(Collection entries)
'''
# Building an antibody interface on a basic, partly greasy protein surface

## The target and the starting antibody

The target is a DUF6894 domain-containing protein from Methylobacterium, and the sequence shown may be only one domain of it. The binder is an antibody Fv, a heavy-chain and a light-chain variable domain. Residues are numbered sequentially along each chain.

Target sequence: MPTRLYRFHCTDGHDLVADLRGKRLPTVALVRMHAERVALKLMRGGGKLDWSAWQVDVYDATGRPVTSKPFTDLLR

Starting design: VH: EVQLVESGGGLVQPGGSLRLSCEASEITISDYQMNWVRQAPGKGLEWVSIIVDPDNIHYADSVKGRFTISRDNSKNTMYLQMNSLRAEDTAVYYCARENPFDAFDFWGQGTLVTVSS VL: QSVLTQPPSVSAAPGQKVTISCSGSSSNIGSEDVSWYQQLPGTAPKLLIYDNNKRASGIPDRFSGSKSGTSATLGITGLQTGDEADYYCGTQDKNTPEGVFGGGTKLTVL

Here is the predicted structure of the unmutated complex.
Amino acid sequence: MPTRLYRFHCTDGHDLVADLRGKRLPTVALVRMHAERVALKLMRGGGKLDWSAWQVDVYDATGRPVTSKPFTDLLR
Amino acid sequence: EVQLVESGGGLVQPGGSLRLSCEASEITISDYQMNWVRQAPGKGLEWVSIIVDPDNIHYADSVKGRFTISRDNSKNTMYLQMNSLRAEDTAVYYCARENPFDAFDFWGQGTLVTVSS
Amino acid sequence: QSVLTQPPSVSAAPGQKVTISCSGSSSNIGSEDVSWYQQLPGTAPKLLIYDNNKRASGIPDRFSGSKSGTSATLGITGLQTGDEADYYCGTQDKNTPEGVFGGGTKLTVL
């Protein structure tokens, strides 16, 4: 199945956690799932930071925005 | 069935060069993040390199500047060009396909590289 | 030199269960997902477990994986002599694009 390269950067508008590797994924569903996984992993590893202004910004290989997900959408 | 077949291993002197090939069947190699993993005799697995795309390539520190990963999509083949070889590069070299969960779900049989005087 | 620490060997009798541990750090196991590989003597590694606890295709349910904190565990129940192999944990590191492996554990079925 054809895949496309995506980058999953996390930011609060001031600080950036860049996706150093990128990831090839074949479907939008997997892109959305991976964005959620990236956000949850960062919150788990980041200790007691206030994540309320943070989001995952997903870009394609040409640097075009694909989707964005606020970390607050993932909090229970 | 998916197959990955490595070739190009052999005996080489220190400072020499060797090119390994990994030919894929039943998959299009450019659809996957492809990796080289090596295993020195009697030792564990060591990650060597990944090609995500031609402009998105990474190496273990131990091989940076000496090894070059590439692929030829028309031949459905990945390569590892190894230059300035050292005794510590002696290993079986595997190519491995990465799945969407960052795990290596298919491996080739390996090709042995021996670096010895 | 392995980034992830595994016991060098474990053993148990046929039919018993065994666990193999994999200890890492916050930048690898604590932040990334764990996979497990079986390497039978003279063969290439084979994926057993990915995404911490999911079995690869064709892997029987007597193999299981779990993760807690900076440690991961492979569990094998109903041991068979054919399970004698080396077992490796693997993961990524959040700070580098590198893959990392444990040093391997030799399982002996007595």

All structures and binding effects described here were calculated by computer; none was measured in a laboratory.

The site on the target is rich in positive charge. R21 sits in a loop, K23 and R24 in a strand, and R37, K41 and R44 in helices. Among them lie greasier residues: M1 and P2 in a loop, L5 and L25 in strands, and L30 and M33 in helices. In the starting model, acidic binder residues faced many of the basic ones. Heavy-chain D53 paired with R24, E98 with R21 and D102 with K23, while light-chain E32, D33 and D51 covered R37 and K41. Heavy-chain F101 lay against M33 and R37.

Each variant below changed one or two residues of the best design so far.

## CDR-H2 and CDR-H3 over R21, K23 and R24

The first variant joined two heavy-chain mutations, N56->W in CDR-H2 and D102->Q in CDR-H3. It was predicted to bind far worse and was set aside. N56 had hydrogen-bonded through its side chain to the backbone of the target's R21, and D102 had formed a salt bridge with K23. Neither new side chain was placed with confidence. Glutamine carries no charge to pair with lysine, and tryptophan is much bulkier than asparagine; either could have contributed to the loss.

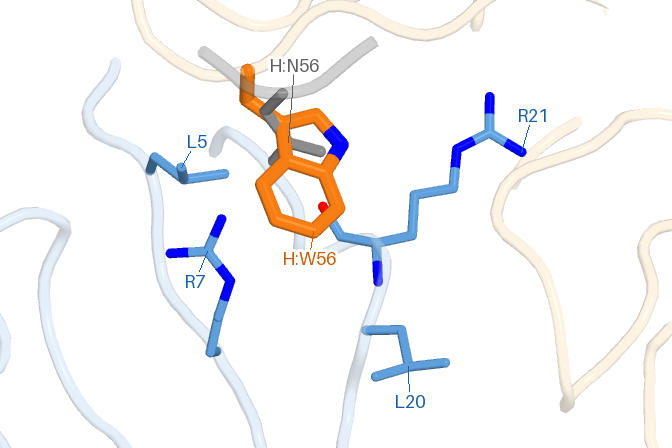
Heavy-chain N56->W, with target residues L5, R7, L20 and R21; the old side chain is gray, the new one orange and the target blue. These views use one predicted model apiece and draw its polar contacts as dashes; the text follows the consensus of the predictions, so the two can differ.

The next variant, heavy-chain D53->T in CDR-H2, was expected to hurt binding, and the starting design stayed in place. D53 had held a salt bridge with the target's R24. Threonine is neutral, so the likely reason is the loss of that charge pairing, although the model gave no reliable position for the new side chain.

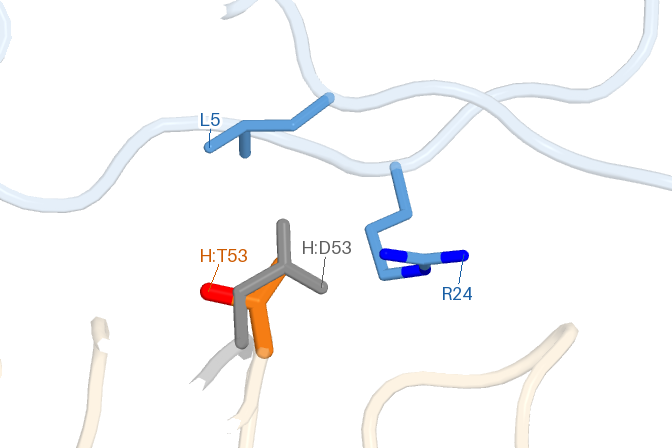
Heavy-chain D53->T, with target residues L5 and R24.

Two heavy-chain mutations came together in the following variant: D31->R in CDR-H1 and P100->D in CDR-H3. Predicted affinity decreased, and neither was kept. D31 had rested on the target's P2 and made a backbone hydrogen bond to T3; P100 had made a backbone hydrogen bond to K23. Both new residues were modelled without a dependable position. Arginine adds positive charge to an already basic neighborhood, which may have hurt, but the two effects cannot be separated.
'''
### Aim of the exercise
Only lines that include "MPTRLYRFHCTDGHDLVADLRGKRLPTVALVRMHAERVALKLMRGGGKLDWSAWQVDVYDATGRPVTSKPFTDLLR" belong in the answer; return them from the entries above.

### Written response
Target sequence: MPTRLYRFHCTDGHDLVADLRGKRLPTVALVRMHAERVALKLMRGGGKLDWSAWQVDVYDATGRPVTSKPFTDLLR
Amino acid sequence: MPTRLYRFHCTDGHDLVADLRGKRLPTVALVRMHAERVALKLMRGGGKLDWSAWQVDVYDATGRPVTSKPFTDLLR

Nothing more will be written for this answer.